春棠欲醉(锦一) 第254章

作者:锦一 标签: 穿越重生

  “我们照着女郎的吩咐将这事拖着,可谁知道今天一早赵家那位老夫人却是找上了太后,跪在寿安宫前磕破了脑袋替四皇子妃叫冤,还说昨天夜里梦到四皇子妃抱着她哭自己冤枉,说她是被人所害。”

  赵家那位老夫人身份十分尊贵,是太祖皇帝幼弟的女儿,曾经十分得太祖皇帝喜爱,身上也有着郡主封诰。

  她跪在寿安宫前磕的头破血流,太后也没办法视而不见。

  太后不好插手朝中事,就命人叫了安帝过去,安帝近来本就被灵云寺的事情闹的烦躁至极。

  赵家老夫人哭说四皇子妃冤枉,又说她是被人利用陷害,还说萧督主重伤枢密院中无人主事,才让小案变成大案,让全天下都知道皇室子弟倾轧,皇家儿媳被人毁了清白,丢尽皇家颜面。

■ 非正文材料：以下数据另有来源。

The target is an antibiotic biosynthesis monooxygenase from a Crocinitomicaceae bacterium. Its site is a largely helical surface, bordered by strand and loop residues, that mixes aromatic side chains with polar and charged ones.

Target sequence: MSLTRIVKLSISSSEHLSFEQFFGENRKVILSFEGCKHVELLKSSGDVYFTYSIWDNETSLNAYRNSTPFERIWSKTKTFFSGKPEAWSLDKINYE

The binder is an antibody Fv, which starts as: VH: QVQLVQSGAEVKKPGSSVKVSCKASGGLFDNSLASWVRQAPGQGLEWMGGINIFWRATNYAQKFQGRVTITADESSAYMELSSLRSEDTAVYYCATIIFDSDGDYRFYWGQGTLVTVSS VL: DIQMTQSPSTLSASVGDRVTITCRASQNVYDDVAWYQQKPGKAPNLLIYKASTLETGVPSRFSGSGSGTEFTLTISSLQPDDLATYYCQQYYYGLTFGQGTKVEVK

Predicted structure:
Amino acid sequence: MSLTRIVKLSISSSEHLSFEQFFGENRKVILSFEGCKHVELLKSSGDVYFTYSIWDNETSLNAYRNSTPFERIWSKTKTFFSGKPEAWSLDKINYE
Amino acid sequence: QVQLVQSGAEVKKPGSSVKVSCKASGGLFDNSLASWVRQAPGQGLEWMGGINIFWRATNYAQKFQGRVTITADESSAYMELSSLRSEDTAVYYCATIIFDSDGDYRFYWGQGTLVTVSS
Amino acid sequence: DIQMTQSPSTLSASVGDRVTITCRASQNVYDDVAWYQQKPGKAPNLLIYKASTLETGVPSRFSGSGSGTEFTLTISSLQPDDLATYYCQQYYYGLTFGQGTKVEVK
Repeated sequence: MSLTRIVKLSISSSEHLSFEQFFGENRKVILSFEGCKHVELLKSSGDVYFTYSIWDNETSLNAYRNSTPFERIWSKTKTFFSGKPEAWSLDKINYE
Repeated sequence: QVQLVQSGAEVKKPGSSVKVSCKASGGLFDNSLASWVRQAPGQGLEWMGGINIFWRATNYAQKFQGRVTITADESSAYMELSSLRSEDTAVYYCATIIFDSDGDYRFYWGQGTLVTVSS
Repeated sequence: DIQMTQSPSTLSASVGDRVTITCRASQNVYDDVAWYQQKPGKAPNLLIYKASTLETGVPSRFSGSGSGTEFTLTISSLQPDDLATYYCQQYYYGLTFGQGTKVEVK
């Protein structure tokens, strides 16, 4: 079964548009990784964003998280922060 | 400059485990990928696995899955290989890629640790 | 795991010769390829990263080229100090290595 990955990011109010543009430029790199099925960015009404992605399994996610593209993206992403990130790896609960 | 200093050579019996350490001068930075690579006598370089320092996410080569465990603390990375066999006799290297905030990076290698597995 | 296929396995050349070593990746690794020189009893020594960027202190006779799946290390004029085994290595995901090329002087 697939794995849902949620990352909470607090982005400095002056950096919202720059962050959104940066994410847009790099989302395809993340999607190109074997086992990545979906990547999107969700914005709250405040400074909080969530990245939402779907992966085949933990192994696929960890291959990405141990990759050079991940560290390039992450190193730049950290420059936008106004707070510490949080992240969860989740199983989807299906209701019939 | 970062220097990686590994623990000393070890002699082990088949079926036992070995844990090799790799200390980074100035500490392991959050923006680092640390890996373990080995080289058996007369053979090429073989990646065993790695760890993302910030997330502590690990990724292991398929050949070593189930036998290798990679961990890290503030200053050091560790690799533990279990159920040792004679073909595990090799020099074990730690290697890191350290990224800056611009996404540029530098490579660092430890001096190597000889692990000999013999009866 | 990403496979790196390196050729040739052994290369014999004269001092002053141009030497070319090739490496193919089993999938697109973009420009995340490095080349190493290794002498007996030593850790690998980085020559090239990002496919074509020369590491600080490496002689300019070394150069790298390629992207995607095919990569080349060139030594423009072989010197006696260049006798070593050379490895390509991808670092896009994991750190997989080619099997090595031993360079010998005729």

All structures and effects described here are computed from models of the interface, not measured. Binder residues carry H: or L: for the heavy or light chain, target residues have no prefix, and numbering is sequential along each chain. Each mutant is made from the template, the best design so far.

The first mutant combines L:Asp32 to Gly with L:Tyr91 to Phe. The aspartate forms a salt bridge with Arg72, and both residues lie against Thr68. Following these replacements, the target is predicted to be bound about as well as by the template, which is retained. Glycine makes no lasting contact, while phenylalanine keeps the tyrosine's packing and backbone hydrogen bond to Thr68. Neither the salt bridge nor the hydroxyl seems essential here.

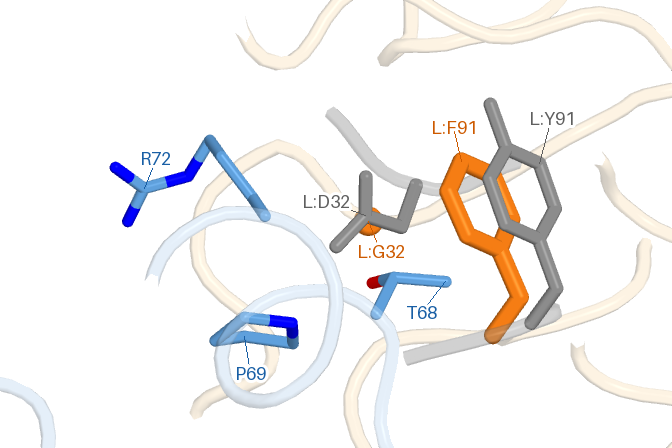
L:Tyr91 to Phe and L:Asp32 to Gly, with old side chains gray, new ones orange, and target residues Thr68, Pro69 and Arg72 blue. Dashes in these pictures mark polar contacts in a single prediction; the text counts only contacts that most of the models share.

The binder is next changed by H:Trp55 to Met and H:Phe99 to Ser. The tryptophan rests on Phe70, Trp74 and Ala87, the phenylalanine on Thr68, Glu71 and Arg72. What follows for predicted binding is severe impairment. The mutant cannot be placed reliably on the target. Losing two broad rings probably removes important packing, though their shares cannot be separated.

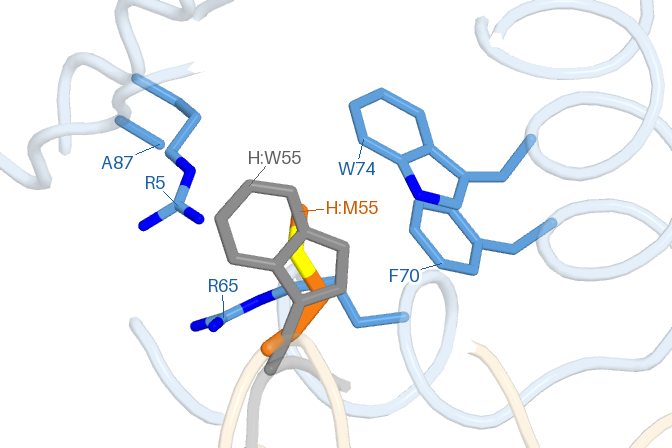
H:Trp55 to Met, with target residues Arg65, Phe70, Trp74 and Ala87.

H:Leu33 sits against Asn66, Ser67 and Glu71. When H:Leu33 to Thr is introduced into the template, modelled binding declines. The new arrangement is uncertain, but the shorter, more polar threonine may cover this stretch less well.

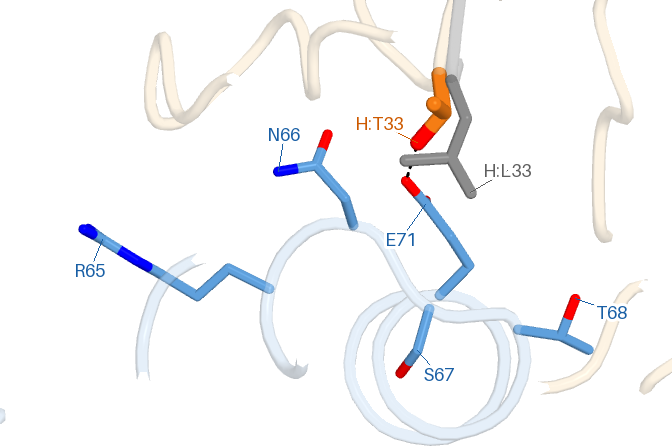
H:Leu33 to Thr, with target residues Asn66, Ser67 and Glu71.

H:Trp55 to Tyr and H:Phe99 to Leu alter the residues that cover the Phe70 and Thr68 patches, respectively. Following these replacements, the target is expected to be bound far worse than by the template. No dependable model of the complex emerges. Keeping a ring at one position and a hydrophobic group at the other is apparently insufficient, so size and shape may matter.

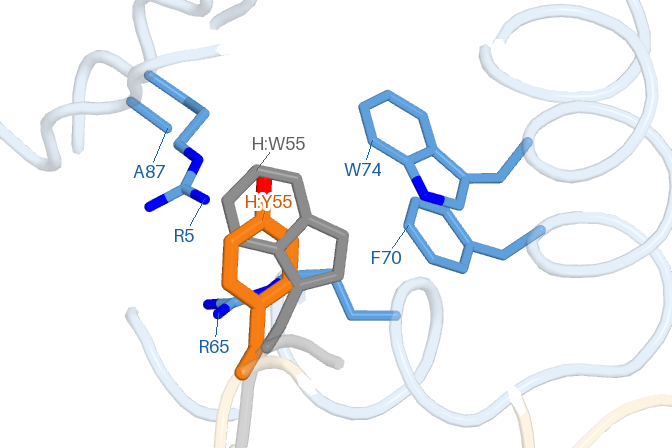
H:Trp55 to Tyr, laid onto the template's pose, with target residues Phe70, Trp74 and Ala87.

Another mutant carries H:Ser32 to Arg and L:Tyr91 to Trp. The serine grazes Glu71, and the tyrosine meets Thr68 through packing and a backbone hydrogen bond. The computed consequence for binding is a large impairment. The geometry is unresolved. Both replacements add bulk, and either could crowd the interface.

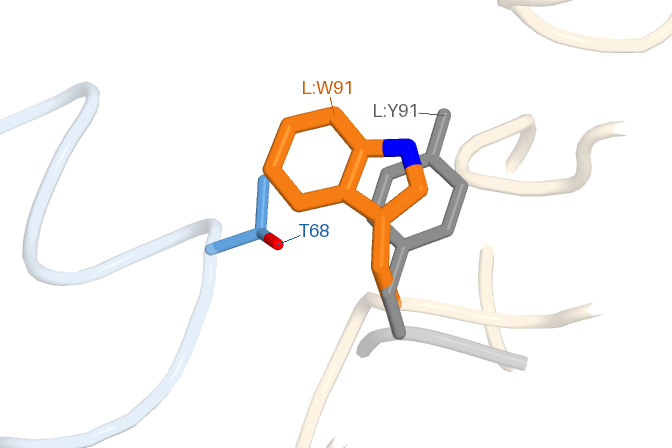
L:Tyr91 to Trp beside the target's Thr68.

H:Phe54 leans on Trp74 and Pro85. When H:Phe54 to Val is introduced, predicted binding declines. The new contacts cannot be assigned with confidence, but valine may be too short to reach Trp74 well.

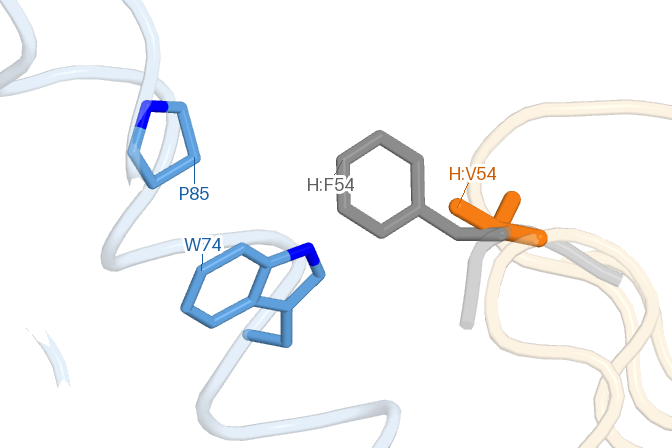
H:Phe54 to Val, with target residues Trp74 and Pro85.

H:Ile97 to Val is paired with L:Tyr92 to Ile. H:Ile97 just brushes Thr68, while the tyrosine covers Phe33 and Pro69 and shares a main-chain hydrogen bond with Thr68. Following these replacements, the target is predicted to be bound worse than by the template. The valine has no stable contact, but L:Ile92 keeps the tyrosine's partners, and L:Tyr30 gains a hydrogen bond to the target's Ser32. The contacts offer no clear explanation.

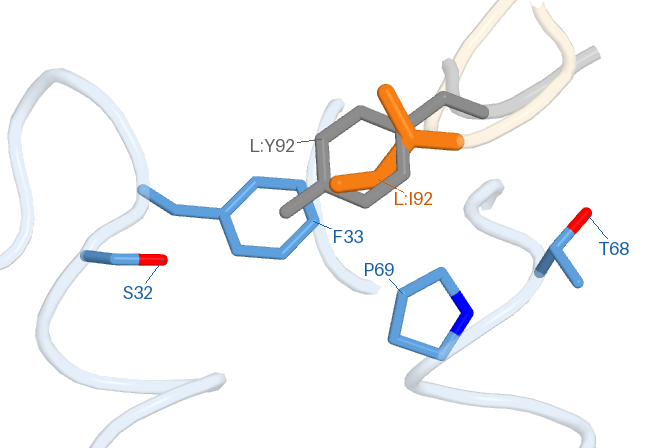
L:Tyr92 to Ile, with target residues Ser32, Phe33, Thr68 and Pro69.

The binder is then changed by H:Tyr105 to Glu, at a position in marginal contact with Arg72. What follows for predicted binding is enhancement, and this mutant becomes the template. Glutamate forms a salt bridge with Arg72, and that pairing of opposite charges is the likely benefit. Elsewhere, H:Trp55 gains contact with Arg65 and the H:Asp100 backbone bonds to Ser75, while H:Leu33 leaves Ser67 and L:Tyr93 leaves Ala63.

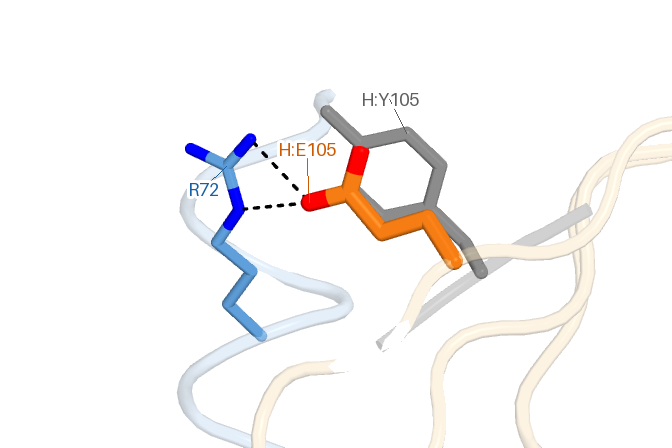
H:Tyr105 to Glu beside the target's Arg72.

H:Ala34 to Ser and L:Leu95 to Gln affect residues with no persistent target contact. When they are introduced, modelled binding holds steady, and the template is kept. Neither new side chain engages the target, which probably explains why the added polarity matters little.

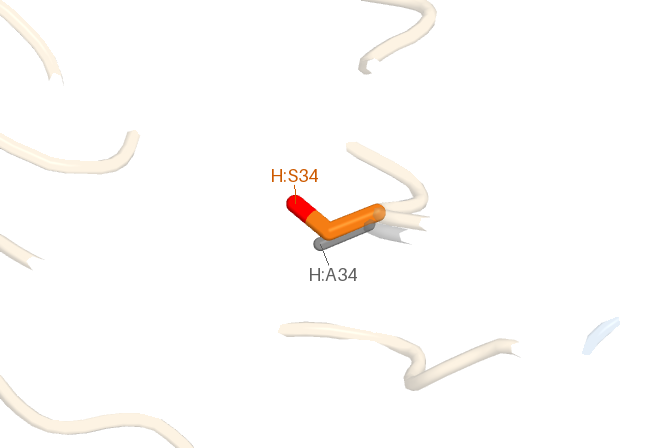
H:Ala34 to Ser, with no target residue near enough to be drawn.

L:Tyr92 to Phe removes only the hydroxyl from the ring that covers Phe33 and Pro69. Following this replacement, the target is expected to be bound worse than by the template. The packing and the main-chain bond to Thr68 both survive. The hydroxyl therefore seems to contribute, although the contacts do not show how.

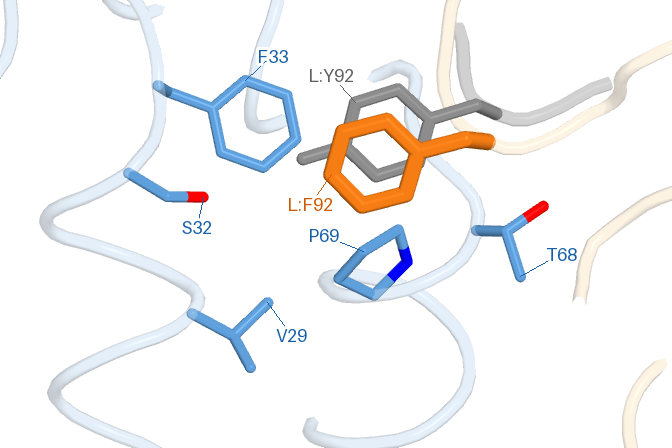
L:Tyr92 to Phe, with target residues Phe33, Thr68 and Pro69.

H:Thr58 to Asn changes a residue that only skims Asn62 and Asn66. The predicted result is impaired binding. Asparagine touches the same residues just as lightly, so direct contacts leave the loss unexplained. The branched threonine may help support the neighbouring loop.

  吴奎说话间脸色极为不好:“那赵老夫人一改之前所求,不再说要把四皇子妃带走,只求陛下尽快让人审结此案,免得皇室蒙羞。”

  “陛下也知道督主重伤在身,觉得枢密院里无人主事才会让此案拖延至今,就说让刑部和大理寺的人帮着枢密院尽快审结此案。”

  “沧统领原是想要拦着他们先派人告知女郎,可那赵老夫人片刻都等不及,非得让陛下下令刑部和大理寺的人立刻去牢里提审,但谁知道这一去,就发现四皇子妃用腰带绑在牢门上生生缢死了自己。”

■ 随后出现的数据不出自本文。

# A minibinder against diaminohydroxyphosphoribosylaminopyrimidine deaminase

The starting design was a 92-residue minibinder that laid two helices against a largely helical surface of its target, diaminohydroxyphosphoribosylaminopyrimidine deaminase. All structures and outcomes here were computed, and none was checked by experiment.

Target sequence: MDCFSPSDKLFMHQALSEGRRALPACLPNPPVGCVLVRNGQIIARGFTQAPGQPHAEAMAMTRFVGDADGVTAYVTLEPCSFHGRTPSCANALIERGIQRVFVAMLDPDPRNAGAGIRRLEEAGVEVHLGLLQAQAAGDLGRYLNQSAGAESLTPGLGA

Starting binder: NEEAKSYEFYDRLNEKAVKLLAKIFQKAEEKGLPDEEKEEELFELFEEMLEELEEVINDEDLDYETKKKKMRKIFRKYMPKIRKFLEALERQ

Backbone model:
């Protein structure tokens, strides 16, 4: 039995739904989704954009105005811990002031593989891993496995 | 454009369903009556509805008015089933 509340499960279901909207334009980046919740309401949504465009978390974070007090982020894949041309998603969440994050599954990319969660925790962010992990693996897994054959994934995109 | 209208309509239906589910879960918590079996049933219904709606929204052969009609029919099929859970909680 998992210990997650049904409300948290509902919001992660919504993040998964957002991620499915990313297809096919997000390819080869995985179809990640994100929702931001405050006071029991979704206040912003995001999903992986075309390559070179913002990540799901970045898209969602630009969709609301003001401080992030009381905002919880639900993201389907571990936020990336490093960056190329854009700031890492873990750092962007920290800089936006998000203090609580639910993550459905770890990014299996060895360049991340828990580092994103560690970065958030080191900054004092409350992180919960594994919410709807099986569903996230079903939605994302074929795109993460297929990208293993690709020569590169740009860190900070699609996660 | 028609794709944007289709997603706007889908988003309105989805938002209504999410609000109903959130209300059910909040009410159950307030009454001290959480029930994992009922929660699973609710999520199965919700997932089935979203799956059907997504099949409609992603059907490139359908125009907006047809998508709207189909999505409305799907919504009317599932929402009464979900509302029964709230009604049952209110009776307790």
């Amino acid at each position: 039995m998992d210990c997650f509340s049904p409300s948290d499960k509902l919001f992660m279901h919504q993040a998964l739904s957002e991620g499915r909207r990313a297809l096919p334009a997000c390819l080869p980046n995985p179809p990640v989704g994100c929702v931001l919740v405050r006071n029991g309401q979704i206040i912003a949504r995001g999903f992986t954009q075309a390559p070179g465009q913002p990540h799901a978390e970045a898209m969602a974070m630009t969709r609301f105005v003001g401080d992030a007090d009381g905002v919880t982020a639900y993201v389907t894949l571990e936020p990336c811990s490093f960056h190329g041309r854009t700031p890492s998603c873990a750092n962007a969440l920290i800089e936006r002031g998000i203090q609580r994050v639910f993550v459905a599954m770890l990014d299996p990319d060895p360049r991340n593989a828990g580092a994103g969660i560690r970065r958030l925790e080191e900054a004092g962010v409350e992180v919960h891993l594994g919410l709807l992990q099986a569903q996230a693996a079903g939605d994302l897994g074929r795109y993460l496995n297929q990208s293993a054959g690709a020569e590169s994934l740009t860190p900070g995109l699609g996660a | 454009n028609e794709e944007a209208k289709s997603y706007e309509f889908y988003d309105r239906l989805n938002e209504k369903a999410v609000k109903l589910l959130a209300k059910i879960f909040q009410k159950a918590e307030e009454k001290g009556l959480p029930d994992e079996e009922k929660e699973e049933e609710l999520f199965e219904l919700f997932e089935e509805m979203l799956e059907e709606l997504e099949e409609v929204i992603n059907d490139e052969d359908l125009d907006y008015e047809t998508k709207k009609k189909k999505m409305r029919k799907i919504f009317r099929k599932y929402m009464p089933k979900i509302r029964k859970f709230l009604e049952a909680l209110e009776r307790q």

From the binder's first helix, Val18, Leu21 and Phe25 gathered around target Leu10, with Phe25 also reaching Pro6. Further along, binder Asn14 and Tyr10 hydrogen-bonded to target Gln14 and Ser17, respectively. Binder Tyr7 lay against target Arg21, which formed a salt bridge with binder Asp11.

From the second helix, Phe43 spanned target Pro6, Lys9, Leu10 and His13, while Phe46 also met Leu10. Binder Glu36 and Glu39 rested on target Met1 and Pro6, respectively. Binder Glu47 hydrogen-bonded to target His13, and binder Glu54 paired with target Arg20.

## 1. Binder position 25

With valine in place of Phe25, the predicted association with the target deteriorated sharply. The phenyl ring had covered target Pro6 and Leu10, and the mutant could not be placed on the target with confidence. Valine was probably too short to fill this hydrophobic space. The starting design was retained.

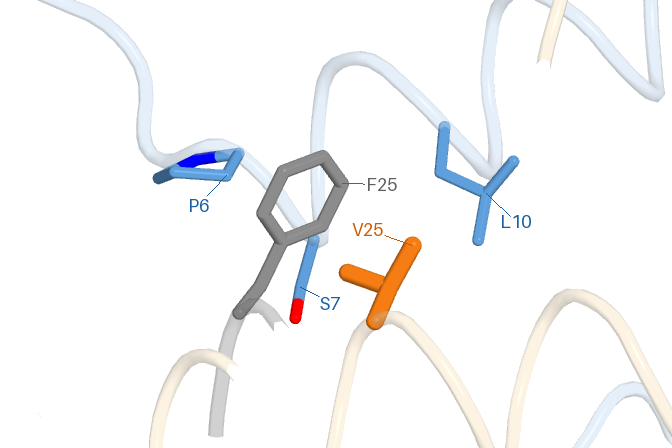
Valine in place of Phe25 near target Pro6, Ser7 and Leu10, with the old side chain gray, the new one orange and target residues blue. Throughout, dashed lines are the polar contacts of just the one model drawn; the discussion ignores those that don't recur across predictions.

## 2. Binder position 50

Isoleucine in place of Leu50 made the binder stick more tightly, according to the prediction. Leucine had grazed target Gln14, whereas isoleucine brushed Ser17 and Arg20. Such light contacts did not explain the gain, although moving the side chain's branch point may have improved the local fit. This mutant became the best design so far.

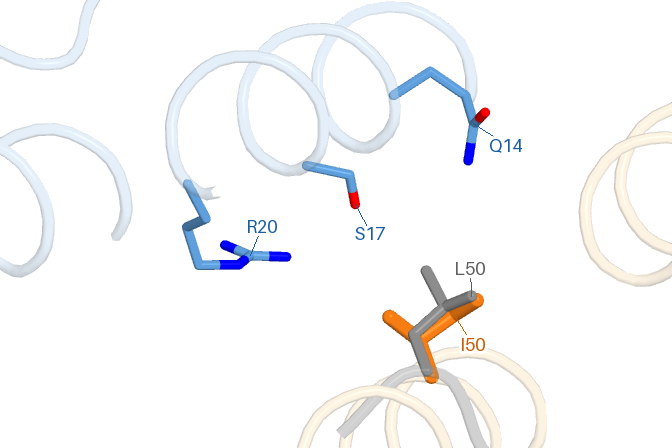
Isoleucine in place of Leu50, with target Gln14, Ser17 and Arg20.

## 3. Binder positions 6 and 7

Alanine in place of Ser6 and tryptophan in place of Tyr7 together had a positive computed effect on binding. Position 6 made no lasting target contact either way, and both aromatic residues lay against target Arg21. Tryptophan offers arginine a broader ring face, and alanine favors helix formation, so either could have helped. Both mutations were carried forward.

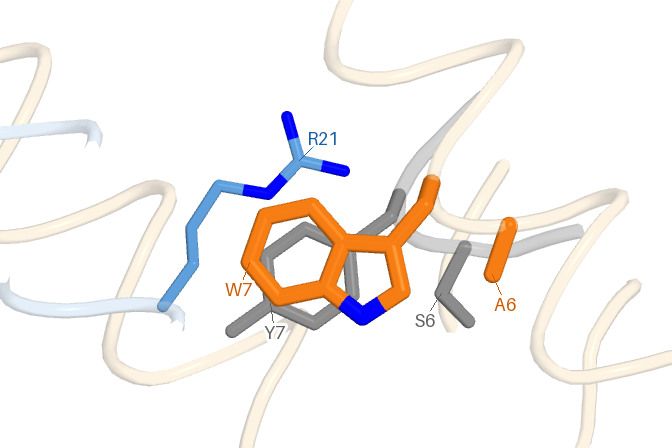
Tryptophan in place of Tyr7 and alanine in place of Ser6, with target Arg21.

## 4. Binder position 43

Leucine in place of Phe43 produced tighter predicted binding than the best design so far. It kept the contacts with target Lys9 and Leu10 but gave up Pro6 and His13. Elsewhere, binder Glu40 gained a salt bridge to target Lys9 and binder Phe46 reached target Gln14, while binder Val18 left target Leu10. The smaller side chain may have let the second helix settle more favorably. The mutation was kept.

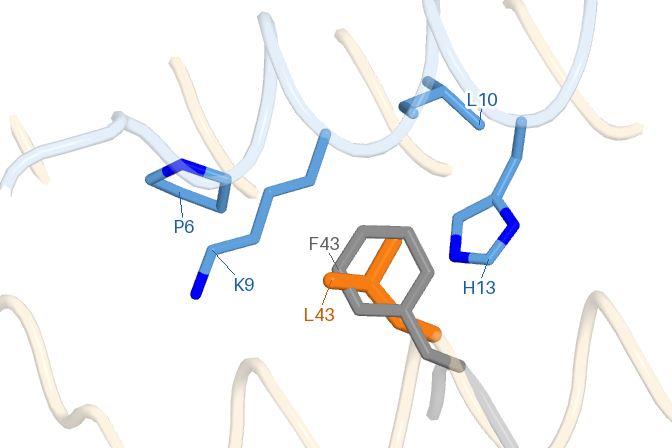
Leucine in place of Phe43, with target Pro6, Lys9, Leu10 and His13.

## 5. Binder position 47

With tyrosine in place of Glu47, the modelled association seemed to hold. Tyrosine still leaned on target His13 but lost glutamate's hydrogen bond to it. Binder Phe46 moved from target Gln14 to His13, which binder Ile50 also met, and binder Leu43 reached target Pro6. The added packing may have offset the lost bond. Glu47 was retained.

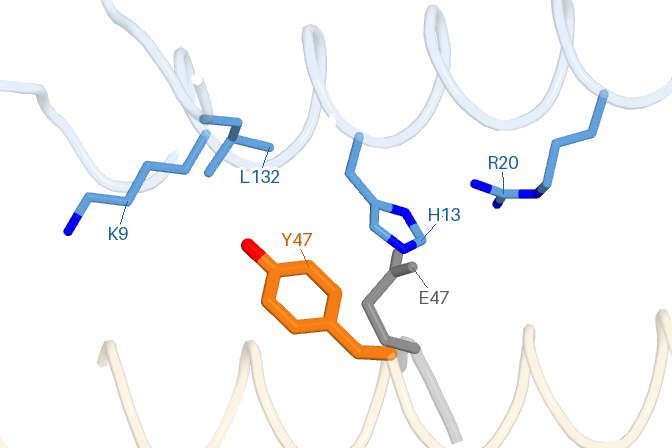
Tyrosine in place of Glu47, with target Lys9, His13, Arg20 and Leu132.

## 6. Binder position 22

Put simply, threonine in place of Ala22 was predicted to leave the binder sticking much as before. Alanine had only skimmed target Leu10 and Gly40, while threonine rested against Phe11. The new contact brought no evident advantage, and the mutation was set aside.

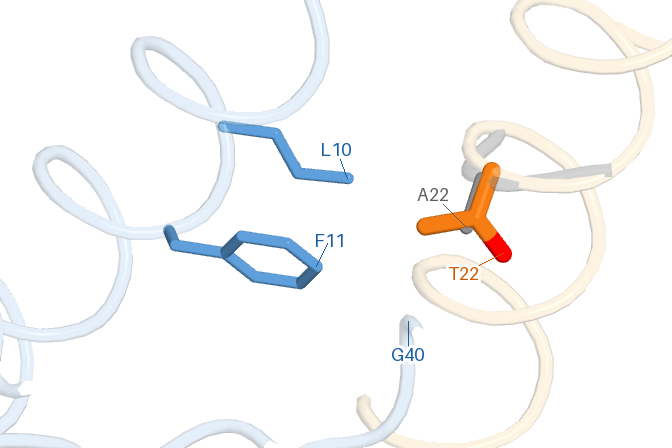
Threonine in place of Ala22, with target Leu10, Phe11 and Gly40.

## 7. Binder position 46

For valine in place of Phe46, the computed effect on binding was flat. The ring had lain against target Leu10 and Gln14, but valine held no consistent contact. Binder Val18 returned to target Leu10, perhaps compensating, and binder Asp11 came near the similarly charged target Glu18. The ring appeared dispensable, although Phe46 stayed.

  当时狱中看守的人都傻了眼,赵老夫人更是哭嚎着差点晕过去。

  四皇子妃早不死晚不死,偏偏安帝下令刑部和大理寺插手案子时就死了,而且刑部和大理寺的人查看之后,发现四皇子妃看似像是受不了屈辱自缢,还留下一封血书忏悔自己所为,可实则颈骨已断,是被人用巨力先行勒死之后,再挂在牢门上伪装成自缢。

  这下子刑部和大理寺那些人的眼神都不对了,枢密院的人更是跳进澜江都洗不清。

  那血书成了个笑话,四皇子妃的死也好像是有人怕她说出什么提前灭了口,偏这个时候又有消息传来,说先前被放回府中的那位白二娘子从廊楼上摔了下来,浑身是伤昏迷不醒。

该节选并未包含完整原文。